Instructions to follow:
Nothing is needed except the lines below that run from the one with "The binder's Phe7" through the one with "## Trial 5: Y38D", repeated exactly.

Provided records:
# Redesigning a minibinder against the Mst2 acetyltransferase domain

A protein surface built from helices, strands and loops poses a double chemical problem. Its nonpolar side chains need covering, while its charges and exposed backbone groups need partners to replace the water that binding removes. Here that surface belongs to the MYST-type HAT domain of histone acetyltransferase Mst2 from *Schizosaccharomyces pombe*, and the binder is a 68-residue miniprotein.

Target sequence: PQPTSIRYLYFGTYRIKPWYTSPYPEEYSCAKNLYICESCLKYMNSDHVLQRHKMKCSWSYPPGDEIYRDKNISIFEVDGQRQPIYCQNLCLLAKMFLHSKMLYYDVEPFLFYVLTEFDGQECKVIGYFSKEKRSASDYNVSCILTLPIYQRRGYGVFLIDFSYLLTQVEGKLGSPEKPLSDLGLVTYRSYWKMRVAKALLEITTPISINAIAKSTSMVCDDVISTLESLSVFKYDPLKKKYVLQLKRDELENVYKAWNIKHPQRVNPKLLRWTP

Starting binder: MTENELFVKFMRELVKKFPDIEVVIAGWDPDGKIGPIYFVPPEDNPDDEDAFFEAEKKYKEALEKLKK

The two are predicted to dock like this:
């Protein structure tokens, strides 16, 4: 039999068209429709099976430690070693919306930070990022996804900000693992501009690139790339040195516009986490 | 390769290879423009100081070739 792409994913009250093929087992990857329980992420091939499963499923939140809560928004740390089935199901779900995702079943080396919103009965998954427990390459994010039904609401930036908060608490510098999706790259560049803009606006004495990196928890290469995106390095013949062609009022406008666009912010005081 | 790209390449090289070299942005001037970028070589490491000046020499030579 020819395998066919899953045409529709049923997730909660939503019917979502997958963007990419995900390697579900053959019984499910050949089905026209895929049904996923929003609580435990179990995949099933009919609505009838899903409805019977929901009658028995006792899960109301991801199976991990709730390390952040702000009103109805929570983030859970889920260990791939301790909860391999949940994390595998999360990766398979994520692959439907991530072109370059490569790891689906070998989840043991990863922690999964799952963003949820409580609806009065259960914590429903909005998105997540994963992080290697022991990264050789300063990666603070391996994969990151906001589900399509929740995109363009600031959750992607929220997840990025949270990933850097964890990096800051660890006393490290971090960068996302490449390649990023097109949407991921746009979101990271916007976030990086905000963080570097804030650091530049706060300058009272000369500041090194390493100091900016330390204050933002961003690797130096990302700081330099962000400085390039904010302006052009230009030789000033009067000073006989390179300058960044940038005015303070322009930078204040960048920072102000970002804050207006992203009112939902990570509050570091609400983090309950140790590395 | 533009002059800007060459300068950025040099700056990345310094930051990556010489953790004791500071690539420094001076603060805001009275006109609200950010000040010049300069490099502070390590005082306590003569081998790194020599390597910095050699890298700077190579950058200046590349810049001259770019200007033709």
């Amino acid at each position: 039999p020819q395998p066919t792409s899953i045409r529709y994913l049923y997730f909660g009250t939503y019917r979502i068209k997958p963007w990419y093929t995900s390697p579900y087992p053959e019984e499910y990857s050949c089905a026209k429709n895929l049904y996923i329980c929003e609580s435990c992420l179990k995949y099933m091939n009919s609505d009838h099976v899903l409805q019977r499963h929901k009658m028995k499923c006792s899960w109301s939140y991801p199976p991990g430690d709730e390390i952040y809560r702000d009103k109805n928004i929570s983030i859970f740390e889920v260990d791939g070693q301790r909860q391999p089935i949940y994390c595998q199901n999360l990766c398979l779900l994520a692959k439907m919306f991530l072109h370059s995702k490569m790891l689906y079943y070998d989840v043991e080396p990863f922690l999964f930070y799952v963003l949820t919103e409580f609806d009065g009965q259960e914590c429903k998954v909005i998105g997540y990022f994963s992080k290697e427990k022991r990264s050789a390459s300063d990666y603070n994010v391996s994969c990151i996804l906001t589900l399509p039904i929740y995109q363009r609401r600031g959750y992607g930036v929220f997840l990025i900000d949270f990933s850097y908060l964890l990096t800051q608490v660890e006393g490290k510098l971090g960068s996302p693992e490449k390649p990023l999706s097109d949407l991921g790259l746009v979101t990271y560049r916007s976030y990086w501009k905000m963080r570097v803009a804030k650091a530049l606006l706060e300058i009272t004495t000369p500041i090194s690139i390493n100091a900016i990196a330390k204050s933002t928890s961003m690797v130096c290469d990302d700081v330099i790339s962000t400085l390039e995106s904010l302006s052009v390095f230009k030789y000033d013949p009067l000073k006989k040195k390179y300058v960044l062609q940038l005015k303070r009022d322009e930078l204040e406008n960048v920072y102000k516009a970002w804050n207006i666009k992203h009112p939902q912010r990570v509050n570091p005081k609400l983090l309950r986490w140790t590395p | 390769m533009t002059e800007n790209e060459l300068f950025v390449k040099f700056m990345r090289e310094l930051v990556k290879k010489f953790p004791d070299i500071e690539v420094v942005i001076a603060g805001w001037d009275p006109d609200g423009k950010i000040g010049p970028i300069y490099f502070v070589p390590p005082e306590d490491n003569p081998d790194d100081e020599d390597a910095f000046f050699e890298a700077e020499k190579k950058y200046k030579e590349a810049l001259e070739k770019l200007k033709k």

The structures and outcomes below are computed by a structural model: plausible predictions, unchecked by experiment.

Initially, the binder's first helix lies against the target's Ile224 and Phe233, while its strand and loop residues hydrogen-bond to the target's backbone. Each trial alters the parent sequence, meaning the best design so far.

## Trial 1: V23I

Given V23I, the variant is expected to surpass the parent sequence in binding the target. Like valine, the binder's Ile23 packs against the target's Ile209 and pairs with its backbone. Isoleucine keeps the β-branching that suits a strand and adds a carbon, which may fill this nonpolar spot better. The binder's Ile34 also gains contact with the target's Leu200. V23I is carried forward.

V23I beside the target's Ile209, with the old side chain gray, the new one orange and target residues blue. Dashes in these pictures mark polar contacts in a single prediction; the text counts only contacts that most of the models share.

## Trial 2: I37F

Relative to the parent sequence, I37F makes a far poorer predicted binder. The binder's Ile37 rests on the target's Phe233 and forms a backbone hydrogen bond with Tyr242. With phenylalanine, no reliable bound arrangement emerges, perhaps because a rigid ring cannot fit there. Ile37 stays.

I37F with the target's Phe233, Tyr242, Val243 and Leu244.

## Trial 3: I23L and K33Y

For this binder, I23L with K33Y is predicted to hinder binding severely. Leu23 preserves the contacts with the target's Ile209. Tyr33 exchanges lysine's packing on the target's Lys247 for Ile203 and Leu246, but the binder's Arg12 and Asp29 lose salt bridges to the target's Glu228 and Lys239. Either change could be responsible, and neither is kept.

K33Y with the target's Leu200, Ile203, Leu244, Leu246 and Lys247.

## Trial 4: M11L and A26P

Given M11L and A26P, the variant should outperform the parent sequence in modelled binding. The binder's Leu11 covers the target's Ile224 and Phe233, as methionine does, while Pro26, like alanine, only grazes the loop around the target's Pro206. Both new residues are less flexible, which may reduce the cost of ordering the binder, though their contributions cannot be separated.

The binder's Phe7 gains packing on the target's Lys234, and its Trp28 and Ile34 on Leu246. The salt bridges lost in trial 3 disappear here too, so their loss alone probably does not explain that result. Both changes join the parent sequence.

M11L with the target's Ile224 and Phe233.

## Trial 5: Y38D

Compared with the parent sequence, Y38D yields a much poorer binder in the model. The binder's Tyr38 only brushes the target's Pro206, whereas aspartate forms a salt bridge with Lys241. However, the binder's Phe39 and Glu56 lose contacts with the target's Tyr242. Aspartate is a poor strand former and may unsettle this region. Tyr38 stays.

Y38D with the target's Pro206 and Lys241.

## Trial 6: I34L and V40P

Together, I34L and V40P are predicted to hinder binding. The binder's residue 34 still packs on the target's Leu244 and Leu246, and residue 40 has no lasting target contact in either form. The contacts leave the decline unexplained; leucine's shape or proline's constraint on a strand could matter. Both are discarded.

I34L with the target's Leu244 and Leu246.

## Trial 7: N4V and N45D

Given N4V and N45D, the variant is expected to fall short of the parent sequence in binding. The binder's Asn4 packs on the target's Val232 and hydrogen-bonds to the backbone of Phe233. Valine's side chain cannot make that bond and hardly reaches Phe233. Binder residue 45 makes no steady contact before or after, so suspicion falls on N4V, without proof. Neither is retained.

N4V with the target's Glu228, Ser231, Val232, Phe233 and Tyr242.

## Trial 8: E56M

Result of this task:
The binder's Phe7 gains packing on the target's Lys234, and its Trp28 and Ile34 on Leu246. The salt bridges lost in trial 3 disappear here too, so their loss alone probably does not explain that result. Both changes join the parent sequence.

M11L with the target's Ile224 and Phe233.

## Trial 5: Y38D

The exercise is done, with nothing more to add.